Please repeat exactly the lines below from the line with "Binder position 30" to the line with "Isoleucine in place of binder", including both, and leave out every picture.

++++ Data for this exercise

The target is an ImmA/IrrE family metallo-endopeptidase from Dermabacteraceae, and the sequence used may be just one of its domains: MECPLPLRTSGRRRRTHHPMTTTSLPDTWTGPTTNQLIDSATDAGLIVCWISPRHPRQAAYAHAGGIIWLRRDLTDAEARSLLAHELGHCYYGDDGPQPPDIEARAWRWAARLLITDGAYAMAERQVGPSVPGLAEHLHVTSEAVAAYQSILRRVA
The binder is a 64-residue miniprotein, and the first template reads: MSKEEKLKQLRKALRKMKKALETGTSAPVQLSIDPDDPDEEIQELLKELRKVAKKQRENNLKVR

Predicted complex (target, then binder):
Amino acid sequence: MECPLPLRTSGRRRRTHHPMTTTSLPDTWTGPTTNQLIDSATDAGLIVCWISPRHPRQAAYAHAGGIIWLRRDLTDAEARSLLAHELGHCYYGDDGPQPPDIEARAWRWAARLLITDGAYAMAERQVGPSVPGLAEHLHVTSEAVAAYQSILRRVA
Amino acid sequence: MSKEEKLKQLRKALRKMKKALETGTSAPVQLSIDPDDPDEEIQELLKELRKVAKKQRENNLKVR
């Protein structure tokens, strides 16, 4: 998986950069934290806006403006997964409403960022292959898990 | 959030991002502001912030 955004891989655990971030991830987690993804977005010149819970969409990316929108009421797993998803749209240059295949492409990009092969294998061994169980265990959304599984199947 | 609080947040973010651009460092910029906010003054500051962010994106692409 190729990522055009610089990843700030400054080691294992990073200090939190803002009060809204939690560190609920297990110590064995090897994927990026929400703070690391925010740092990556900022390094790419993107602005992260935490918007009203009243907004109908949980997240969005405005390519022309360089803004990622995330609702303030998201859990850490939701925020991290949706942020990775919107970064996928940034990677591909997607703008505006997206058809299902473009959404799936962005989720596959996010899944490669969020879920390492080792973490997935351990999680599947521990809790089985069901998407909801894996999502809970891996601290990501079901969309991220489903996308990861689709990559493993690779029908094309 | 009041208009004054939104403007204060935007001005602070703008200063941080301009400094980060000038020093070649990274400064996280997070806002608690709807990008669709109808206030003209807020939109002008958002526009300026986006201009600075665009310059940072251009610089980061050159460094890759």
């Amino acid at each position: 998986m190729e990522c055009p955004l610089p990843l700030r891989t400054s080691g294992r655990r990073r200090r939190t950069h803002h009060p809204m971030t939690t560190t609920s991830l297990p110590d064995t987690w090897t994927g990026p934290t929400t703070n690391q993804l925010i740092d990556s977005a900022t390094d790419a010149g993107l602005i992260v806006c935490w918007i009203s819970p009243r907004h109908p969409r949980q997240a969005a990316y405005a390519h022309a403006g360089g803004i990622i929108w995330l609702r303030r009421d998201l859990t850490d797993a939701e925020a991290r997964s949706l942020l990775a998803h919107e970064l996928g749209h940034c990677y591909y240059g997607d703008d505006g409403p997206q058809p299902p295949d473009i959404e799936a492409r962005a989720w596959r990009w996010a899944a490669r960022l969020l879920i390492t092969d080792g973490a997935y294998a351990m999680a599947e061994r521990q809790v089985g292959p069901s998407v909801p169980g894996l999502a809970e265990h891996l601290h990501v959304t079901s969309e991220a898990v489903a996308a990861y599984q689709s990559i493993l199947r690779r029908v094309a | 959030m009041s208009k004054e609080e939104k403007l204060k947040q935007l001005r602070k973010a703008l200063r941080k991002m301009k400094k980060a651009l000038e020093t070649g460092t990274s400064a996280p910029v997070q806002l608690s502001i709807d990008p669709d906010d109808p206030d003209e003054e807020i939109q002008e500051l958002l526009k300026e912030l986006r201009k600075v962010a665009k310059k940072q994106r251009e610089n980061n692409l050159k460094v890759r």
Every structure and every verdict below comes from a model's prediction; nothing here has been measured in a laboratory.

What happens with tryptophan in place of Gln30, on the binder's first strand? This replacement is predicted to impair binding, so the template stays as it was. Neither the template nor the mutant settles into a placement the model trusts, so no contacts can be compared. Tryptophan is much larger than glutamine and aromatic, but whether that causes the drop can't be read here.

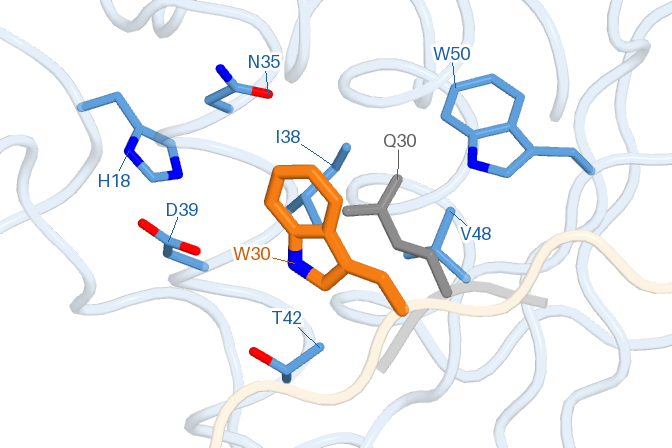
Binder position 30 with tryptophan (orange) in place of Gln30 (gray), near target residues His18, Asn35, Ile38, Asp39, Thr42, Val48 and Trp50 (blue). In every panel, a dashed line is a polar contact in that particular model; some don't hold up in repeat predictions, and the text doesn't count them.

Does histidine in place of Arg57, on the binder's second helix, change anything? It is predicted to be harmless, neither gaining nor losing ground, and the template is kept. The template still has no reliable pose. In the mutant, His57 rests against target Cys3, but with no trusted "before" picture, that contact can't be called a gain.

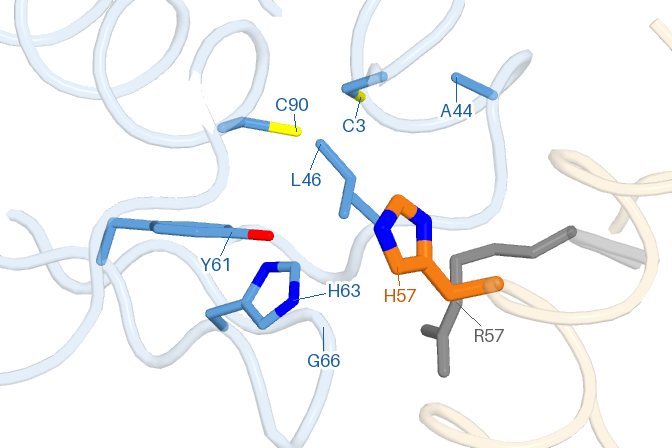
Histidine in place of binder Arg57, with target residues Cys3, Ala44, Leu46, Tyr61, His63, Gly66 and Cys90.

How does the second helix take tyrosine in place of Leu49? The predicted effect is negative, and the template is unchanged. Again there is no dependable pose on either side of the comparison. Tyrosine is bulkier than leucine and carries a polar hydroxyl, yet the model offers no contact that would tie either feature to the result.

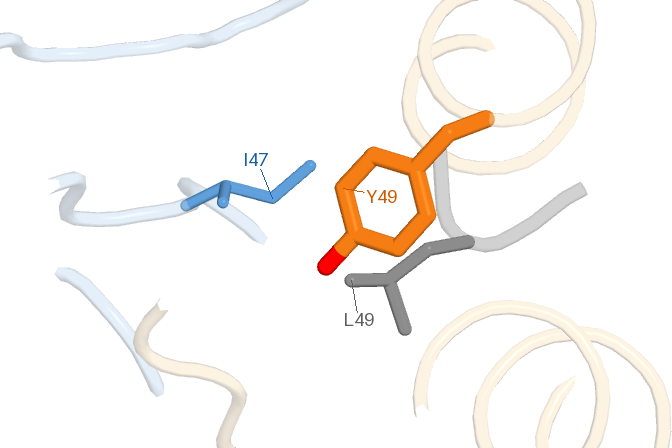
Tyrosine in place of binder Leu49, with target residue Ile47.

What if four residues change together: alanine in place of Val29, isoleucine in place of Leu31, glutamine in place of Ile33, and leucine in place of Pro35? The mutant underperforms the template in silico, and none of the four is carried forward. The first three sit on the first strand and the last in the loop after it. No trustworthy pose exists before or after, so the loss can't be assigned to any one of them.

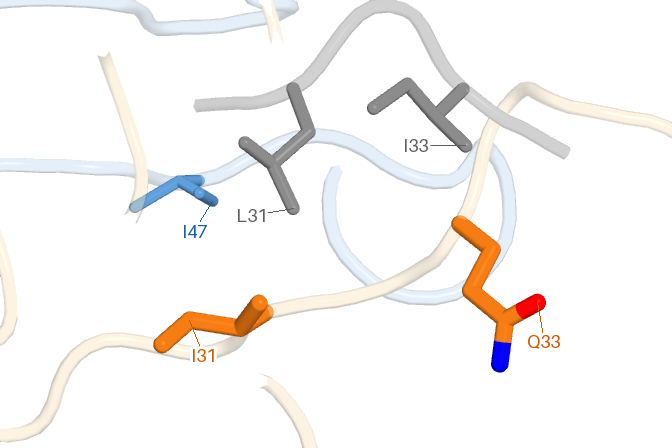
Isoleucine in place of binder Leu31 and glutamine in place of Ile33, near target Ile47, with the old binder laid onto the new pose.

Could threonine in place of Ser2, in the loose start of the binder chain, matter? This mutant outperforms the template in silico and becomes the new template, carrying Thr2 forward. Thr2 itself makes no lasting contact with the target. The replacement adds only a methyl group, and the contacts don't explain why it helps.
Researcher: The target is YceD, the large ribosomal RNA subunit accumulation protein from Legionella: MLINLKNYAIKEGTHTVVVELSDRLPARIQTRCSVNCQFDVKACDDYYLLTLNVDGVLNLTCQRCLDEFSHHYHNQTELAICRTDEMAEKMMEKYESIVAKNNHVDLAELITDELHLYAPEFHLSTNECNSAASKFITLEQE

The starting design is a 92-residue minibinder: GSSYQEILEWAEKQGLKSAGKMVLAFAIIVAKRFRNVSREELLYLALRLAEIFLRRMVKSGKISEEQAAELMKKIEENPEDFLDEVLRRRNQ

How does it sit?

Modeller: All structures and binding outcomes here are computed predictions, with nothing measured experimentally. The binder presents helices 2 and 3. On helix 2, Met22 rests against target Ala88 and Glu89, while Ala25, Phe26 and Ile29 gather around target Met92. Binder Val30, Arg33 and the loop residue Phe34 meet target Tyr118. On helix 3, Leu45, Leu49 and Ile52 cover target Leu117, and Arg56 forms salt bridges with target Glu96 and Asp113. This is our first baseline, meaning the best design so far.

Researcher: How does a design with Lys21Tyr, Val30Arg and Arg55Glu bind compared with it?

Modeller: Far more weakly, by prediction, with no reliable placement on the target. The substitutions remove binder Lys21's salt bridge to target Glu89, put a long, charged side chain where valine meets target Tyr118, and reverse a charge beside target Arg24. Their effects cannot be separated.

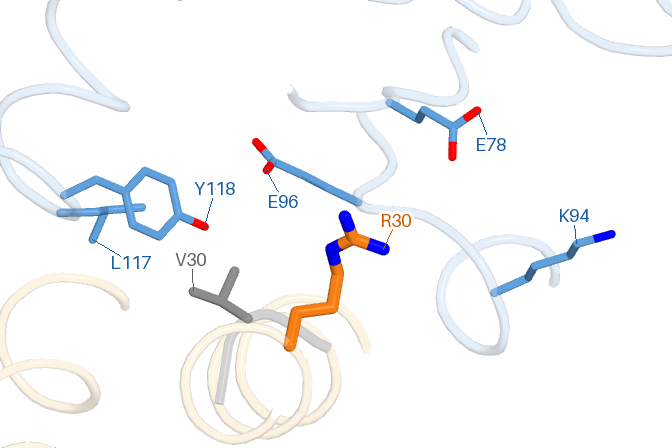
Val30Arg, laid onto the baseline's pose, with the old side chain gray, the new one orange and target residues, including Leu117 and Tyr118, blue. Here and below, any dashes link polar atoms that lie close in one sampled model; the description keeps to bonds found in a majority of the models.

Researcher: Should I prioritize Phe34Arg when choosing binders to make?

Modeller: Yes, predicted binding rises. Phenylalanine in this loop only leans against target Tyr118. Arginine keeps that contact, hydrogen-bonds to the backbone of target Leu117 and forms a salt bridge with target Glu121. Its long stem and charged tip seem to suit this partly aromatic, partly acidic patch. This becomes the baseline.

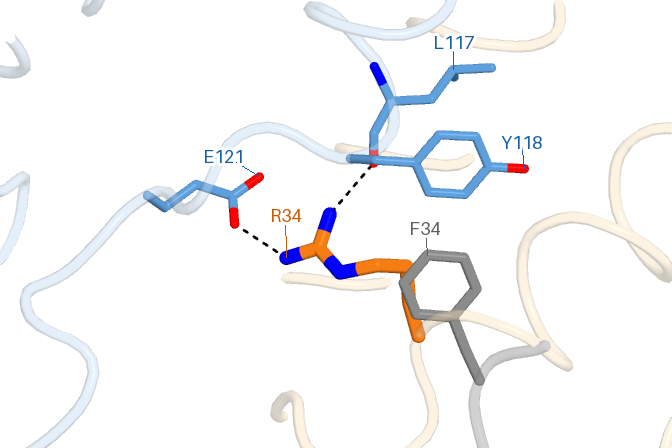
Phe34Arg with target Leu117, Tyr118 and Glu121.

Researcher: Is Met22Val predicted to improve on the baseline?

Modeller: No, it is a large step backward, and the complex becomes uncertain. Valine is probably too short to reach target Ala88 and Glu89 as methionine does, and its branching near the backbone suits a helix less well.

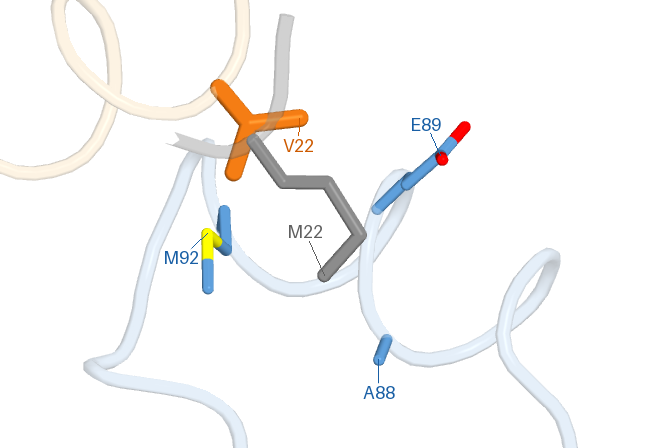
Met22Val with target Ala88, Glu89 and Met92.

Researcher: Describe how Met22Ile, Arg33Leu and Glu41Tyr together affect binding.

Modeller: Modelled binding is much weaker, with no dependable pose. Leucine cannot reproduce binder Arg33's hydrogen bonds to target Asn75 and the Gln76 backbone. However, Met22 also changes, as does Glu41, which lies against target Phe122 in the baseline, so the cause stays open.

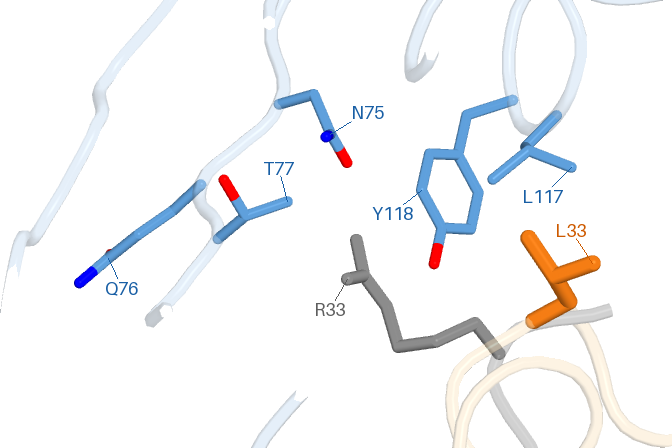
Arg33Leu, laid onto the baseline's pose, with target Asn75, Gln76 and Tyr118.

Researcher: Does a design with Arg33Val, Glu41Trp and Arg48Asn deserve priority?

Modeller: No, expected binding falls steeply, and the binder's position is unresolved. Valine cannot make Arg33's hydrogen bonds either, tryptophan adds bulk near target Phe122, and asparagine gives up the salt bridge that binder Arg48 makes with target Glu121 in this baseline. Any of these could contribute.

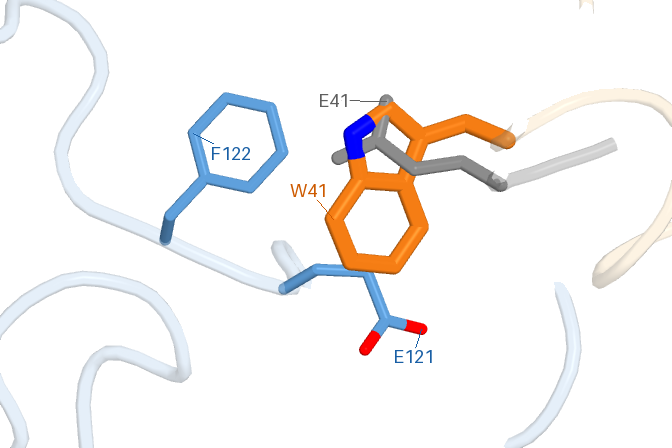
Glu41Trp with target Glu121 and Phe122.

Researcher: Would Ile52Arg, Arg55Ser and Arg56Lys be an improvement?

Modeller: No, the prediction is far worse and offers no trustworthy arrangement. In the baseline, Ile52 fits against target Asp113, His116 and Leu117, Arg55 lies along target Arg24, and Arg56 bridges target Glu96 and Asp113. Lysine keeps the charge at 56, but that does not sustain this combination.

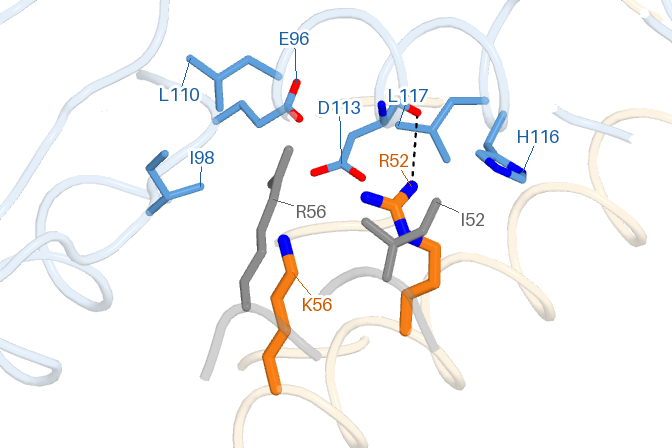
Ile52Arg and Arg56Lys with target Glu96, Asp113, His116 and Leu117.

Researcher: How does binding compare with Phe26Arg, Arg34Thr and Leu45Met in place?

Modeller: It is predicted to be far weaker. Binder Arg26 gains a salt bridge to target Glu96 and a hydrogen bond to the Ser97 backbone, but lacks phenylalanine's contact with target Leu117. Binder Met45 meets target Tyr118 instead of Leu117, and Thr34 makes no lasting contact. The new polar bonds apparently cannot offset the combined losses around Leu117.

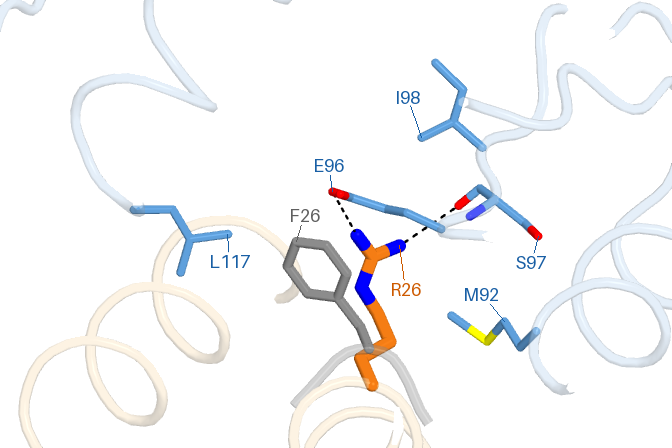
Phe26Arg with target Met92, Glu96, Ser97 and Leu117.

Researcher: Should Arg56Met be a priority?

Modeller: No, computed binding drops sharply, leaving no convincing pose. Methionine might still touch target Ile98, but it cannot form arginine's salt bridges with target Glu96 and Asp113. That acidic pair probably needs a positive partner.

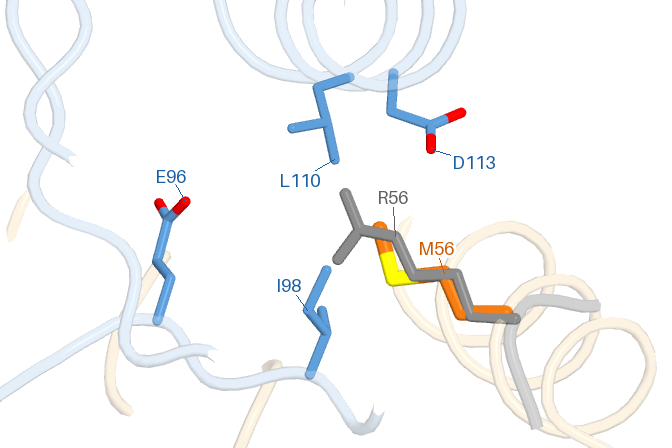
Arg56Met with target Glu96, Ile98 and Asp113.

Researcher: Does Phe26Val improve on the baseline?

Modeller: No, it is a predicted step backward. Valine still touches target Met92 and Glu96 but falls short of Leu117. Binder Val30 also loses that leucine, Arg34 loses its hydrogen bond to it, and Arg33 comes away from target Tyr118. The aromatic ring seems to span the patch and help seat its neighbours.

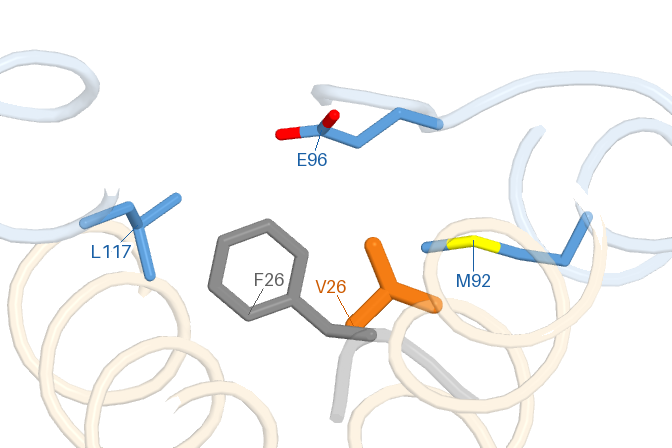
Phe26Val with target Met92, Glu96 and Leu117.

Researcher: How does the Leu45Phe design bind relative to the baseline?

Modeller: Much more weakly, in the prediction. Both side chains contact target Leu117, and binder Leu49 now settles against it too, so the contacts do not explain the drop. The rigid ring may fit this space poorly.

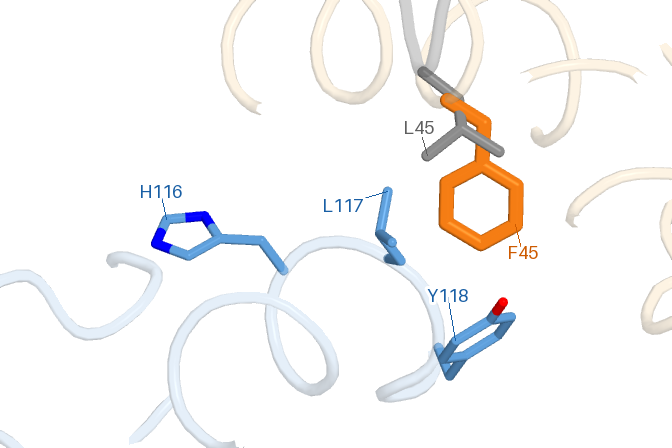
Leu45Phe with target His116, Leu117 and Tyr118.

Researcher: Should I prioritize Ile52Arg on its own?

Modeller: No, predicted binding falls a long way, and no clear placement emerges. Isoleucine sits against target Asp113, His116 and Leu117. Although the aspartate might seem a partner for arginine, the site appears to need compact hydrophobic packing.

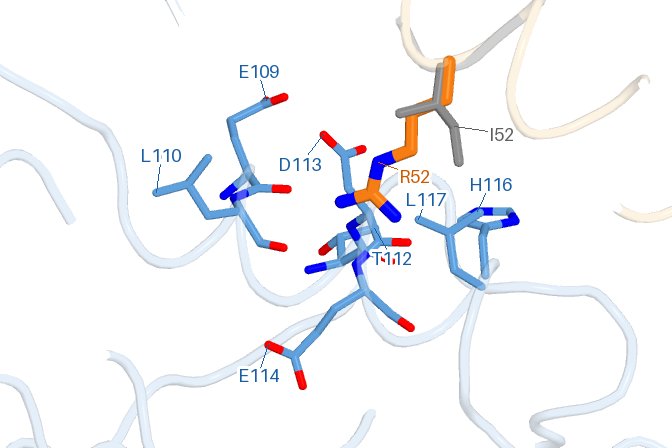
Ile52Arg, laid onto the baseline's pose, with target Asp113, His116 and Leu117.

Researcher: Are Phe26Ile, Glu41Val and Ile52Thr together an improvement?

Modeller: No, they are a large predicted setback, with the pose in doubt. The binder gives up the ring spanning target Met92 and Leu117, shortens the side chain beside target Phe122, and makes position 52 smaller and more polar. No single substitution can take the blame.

++++++++

| Answer to this problem |
Binder position 30 with tryptophan (orange) in place of Gln30 (gray), near target residues His18, Asn35, Ile38, Asp39, Thr42, Val48 and Trp50 (blue). In every panel, a dashed line is a polar contact in that particular model; some don't hold up in repeat predictions, and the text doesn't count them.

Does histidine in place of Arg57, on the binder's second helix, change anything? It is predicted to be harmless, neither gaining nor losing ground, and the template is kept. The template still has no reliable pose. In the mutant, His57 rests against target Cys3, but with no trusted "before" picture, that contact can't be called a gain.

Histidine in place of binder Arg57, with target residues Cys3, Ala44, Leu46, Tyr61, His63, Gly66 and Cys90.

How does the second helix take tyrosine in place of Leu49? The predicted effect is negative, and the template is unchanged. Again there is no dependable pose on either side of the comparison. Tyrosine is bulkier than leucine and carries a polar hydroxyl, yet the model offers no contact that would tie either feature to the result.

Tyrosine in place of binder Leu49, with target residue Ile47.

What if four residues change together: alanine in place of Val29, isoleucine in place of Leu31, glutamine in place of Ile33, and leucine in place of Pro35? The mutant underperforms the template in silico, and none of the four is carried forward. The first three sit on the first strand and the last in the loop after it. No trustworthy pose exists before or after, so the loss can't be assigned to any one of them.

Isoleucine in place of binder Leu31 and glutamine in place of Ile33, near target Ile47, with the old binder laid onto the new pose.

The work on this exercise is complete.